论对免责制度道德倾向的反对——强制报告制度(Disclosure of Truth)带来的诸多好处

到目前为止,《莫比尔报》对于亚拉巴马大学和其他南方学院所实施的免责制度的反对意见中,有一条我还没有谈到。那就是这样一个推论,即该制度所支持的实施方式,违背了道德文化中的体谅之道。虽然我已经明确地表达了我自己对这一制度的强烈不满,因为那只是一种权宜之计,是出于政策的需要而暂用的,但现在,我觉得我有责任从道德方面来为它进行辩护。

我已经论证过了,人们采用这一制度是为了替代另一种制度,因为人们认为它所替代的制度,会严重打击南部学院的年轻人敏感的荣誉观。到目前为止,年轻人和他们的朋友反对这一制度的理由,与反对它所取代的制度的理由仍然是一样的,这个理由即使不是唯一的,也是主要的,即它要求年轻人向权威当局告发任何一个违规行为的始作俑者。只不过之前的法律规定是要求他们直接去告发,而现在的法律要求则是强迫他们间接去告发。不管这种反对的情绪是否值得被重视,也不管它是否是某种正确或错误的荣誉观的产物,都不重要。重要的是,不可否认,这种情绪本身始终存在,并且已经成为所有反对这一不幸制度的共同基础。《莫比尔报》提出了一个新的反对理由,让我们看看这个理由是否有更实质性的内容。在我看来,它似乎涉及几个完全自相矛盾的命题。
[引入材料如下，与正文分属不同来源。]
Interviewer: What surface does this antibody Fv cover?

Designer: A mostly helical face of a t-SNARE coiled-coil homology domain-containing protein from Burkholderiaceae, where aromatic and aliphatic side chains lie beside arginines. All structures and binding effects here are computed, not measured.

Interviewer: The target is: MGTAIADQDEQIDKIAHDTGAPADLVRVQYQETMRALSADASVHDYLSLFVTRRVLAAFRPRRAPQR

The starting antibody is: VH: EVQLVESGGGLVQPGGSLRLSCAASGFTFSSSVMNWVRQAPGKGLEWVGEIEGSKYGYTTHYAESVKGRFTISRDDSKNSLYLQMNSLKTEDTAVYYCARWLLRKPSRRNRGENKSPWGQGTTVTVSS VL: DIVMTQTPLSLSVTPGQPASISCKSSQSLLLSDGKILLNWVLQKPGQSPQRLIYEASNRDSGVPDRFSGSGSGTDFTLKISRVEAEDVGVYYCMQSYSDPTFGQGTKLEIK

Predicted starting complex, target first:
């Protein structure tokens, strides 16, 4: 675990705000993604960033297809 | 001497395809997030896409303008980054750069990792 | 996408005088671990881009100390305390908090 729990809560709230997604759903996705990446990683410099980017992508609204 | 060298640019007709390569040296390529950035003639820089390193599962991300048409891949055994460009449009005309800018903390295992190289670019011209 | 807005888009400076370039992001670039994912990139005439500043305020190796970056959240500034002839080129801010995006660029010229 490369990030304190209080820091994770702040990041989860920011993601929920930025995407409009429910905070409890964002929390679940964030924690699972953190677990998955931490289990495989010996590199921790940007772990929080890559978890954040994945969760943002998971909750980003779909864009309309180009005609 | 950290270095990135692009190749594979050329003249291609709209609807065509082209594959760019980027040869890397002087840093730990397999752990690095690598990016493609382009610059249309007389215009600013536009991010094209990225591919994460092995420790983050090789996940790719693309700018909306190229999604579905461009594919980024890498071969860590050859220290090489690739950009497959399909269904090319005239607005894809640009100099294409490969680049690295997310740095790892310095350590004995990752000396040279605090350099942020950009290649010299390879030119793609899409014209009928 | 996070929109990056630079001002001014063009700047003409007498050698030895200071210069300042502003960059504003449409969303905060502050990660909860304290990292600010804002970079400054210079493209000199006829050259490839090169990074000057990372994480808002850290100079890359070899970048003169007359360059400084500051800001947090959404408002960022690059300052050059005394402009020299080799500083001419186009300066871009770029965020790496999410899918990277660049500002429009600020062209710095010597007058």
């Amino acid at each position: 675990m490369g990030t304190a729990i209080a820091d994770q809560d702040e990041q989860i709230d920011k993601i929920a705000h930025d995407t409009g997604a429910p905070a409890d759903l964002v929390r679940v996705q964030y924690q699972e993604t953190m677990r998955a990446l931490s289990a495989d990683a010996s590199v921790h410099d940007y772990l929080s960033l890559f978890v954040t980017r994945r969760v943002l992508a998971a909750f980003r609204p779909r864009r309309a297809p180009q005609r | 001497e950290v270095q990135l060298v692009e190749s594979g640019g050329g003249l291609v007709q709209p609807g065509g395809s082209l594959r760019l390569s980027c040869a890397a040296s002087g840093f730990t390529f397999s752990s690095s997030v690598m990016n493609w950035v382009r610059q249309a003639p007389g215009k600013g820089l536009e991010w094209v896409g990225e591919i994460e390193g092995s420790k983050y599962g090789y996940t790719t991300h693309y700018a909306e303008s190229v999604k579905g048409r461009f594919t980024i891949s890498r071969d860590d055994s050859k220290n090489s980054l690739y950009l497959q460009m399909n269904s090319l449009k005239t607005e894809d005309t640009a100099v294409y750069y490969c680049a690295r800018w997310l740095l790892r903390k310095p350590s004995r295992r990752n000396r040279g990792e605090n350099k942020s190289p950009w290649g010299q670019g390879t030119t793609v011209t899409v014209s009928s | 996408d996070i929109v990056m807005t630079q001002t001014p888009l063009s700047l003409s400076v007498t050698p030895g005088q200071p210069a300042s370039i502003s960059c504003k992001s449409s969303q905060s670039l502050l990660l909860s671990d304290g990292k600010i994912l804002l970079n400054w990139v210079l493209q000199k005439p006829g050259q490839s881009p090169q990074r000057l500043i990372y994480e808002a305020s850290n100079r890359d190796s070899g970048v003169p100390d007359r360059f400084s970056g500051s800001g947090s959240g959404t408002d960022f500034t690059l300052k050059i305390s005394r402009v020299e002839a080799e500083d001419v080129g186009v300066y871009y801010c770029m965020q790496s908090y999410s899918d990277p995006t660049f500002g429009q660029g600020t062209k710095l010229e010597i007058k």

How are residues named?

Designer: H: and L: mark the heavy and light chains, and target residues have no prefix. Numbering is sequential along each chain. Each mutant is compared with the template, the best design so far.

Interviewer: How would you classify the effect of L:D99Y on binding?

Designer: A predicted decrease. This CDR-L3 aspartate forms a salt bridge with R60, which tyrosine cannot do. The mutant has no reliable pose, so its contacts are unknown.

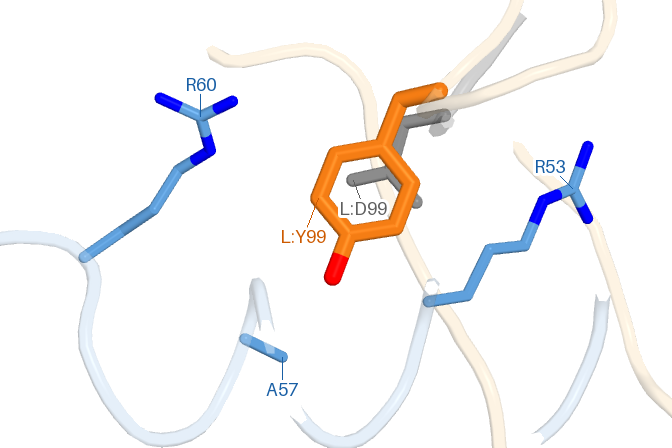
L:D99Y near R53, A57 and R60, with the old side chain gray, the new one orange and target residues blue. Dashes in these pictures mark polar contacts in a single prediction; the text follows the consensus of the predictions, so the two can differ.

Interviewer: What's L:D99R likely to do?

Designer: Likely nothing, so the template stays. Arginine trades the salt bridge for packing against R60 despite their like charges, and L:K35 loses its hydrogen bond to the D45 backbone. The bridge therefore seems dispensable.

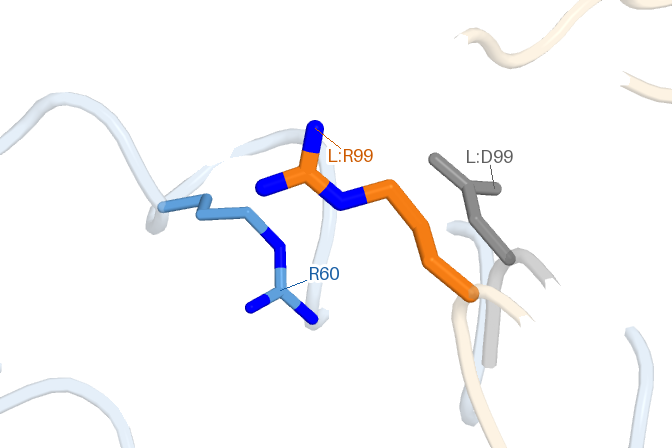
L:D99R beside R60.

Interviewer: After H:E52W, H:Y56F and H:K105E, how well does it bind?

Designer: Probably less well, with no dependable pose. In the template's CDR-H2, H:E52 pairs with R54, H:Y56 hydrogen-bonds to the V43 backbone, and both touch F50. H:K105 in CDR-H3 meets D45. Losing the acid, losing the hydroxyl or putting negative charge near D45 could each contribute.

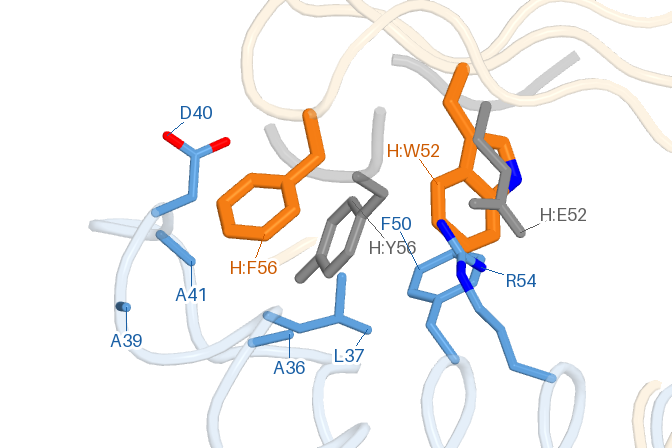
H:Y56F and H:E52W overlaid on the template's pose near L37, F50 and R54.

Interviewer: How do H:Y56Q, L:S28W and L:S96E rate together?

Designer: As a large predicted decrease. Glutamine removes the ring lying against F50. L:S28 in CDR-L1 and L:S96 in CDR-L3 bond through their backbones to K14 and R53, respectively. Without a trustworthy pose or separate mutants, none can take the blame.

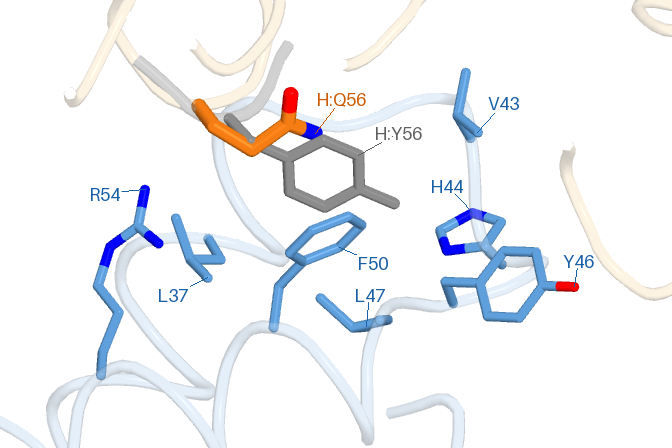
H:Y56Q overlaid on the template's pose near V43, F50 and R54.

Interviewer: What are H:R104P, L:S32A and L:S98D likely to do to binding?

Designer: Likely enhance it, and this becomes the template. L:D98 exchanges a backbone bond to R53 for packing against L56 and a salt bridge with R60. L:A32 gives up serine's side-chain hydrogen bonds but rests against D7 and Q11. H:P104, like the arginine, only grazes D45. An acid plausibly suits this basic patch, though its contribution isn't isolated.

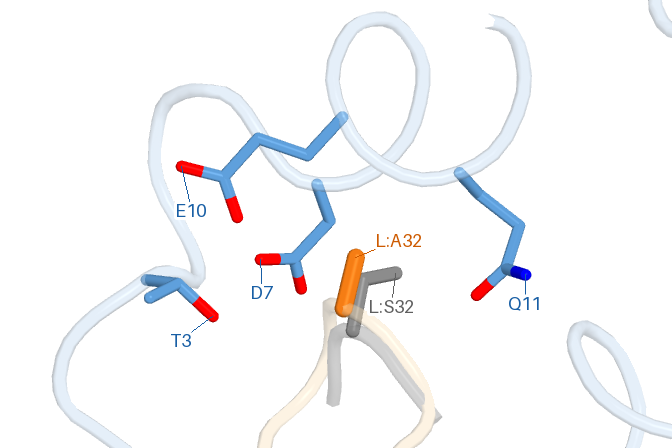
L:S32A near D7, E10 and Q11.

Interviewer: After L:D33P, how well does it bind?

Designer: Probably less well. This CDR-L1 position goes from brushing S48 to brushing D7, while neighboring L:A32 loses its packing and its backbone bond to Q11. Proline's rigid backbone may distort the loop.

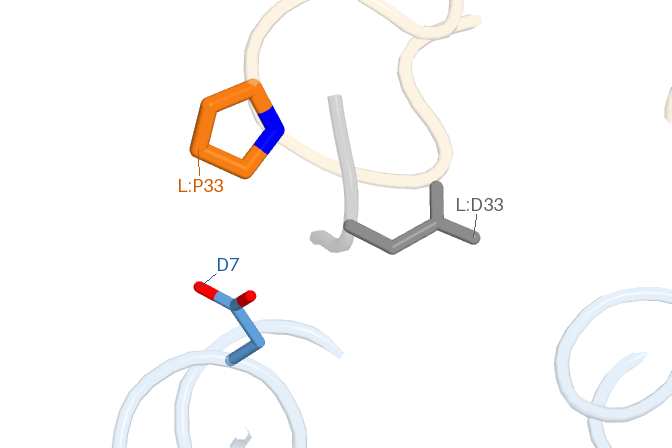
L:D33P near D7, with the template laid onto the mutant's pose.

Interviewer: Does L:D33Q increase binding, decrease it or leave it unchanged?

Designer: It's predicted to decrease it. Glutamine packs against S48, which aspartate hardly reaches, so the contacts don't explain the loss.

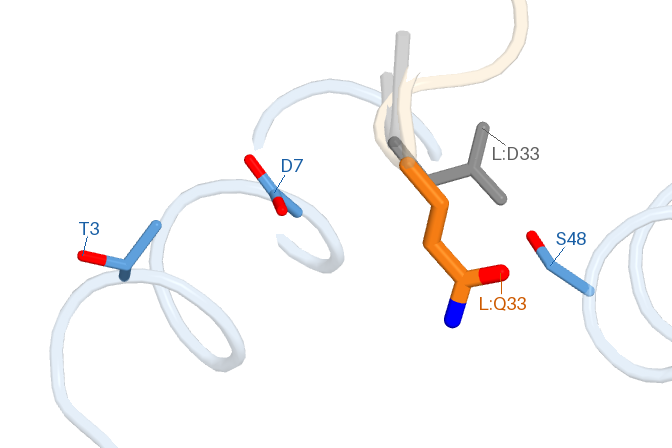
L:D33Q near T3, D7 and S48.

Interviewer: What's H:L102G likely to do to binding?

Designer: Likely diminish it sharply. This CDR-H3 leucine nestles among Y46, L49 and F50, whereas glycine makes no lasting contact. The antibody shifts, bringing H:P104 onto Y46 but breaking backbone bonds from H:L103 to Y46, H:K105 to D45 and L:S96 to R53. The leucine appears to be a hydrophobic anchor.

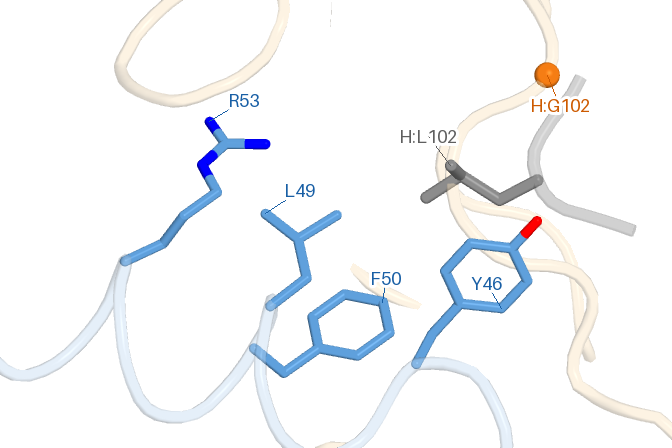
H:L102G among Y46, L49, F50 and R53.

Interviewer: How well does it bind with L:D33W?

如果一个人的荣誉感非常强,在受到质询时,他就不会说出真相,以免牵涉自己的同伴;或者他会毫不犹豫地撒谎,以免牵涉自己。这样的推论合理吗?对此我感到很怀疑。而且,在特殊的情况下,真的会出现这样的现象吗?如果只是为了保护可耻的少年犯,为了让他享受因他的过失而带来的好处,就让他的整个同伴群体屈服于上面所谈到的情绪的压力,坚决保持沉默,甚至是牺牲他们自己,这几乎是无法想象的。我们更确定的是,公共舆论会谴责这样一个家伙,并且把他从这个群体中驱逐出去。因为,我们可以看到,在学院中几乎找不到这样的例子,即某个违规行为只有它的实施者本人知道;即使有可能存在这样的情况,我也不相信,教职员工会以自我辩解作为调查手段。正如我在前面的信中所引用的那样,法律用语本身禁止建立这样一种假设,只有确切地认定几个人中的某个人是违法者时,才能明确地说这样设计的目的是找出违法者。因此,学生群体总是或多或少地对违规者有所了解。为了杜绝上面设想的那种道德堕落行为,应该立即让整个学院都知道这件事。如果有这样的行为发生,学院不会容忍任何一个相关的年轻人继续留下来,他一定会毫无争议地被驱逐出去。那些稍微熟悉这些群体的人都知道这一点。让我感到非常奇怪的是,《莫比尔报》的编辑这么快就忘了他当学生时看到和学到的东西。而且,人们似乎认为,除了鼓励犯错之外,免责制度并不会有其他任何非道德的影响。恰恰相反,我刚刚指出的这些原则是非常有效的,根据这些原则,这种对犯错的鼓励会到什么程度,读者们可以自行判断。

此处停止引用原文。